Il documentario ci mostra infatti proprio il lavoro di ricerca dell’attrice italiana, a sua volta amatissima nel teatro e cinema contemporaneo, con tanto di spiegazioni in prima persona. La Bergamasco letteralmente ci conduce nei luoghi visitati (il mercato di Chioggia, gli archivi della Fondazioni Cini di Venezia, i grandi teatri che l’hanno ospitata e quelli che portano oggi il suo nome), raccontando i passaggi del suo viaggio sulle orme della Divina Duse.
Entra e esce dall’inquadratura della telecamera che porta in mano – ad un certo punto la persino vediamo riflessa in uno specchio – e con cui inquadra foto, libri, lettere e tutto il materiale che la stessa Sonia sfiora con cura e accarezza con dedicata passione. In questo senso, non mostrando le foto direttamente, ma le foto inquadrate e osservate dalla Bergamasco, il documentario non mostra solo il frutto delle ricerche della regista, ma tutto il lavoro fatto con spontanea curiosità e fame di dettagli.
“Assenza, più acuta presenza”
con questa parole di Bertolucci, citate nel documentario dallo storico del cinema Emiliano Morreale, si potrebbe perfettamente riassumere uno dei segreti del fascino che la figura di Eleonora Duse esercita ancora oggi.
Eleonora Duse, capocomica e attrice, moderna e femminista, anticipò i tempi anche come antidiva: della più grande attrice del teatro italiano, apprezzatissima in tutto il mondo nonostante non conoscesse altre lingue, abbiamo solo frammenti.
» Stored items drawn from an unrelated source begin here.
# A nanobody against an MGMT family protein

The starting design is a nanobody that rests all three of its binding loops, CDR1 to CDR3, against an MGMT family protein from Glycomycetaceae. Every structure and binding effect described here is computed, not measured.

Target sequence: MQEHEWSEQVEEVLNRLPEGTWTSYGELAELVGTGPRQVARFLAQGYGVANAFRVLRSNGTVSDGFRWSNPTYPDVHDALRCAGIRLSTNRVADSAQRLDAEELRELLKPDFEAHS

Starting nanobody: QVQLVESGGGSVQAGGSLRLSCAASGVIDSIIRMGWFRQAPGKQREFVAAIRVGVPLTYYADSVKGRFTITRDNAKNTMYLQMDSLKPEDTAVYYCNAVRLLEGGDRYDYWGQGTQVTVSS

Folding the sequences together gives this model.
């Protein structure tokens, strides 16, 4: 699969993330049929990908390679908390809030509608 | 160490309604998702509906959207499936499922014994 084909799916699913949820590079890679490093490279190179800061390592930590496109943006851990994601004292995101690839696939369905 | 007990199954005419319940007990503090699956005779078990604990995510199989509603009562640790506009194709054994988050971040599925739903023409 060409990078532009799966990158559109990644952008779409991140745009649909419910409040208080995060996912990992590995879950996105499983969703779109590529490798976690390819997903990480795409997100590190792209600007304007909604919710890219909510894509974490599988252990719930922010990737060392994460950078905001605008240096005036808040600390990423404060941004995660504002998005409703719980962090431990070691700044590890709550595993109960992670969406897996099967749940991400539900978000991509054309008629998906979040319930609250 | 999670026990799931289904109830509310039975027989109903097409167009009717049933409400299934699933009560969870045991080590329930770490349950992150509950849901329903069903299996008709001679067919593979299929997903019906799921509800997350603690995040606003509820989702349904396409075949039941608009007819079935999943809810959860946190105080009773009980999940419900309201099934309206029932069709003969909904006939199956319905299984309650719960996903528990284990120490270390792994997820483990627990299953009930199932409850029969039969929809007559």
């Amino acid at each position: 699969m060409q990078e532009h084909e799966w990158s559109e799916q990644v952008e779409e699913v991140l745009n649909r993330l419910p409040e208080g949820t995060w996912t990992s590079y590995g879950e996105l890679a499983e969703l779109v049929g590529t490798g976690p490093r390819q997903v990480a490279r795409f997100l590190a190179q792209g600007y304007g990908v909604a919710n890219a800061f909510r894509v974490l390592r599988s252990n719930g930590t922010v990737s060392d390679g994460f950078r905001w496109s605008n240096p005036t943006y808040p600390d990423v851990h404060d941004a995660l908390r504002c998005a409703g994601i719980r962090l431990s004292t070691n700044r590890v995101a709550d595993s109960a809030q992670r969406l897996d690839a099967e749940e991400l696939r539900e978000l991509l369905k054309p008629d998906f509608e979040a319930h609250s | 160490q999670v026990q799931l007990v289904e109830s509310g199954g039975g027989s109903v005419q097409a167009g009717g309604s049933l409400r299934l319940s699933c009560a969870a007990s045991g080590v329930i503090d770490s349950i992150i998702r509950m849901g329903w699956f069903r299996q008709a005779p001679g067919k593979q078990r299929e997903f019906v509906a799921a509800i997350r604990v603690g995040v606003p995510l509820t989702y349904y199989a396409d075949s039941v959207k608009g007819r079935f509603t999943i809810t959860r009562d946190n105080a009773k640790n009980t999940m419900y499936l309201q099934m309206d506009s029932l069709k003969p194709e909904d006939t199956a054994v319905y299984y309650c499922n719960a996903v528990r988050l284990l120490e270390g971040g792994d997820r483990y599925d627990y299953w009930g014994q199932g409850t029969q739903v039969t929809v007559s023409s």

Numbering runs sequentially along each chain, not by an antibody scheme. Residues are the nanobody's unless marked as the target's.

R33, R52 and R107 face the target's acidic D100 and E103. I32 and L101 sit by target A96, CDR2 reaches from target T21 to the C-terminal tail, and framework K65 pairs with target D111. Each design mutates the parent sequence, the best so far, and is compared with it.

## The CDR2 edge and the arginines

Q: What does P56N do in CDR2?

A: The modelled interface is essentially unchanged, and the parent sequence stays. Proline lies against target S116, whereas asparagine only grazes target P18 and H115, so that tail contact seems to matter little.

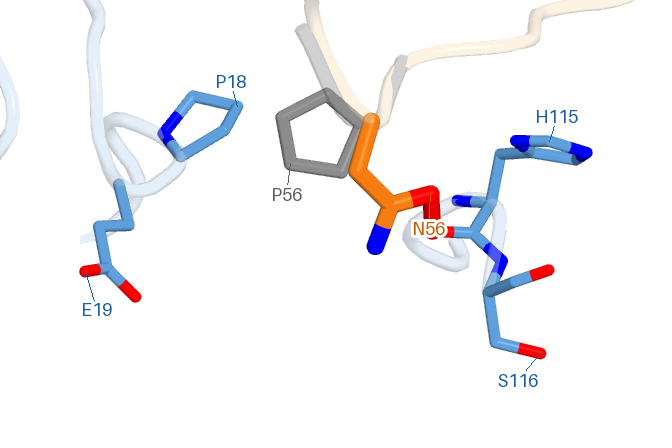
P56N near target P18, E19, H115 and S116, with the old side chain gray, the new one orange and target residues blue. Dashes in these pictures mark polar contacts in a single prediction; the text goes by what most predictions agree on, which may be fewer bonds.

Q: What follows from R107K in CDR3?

Tante foto in posa o di scena ma quasi nessuna che colga la sua vera anima, ma nessuna intervista: la Divina riteneva “indelicato e volgare” che i giornali si interessassero alla propria vita, e si chiedeva
“Perché oggi l’artista dovrebbe svelare la donna?”
Forse perché odiava la sua infanzia e non voleva affrontare i suoi traumi, ipotizza la Bergamasco che si chiede come sia possibile che una donna di cui abbiamo a disposizione solo pochi frammenti in movimento e una manciata di foto riesca ancora oggi ad avere un’influenza così massiccia, soprattutto considerando che la stessa Duse non voleva lasciare traccia di sé e sembra avesse chiesto personalmente a sua figlia di bruciare le sue lettere private.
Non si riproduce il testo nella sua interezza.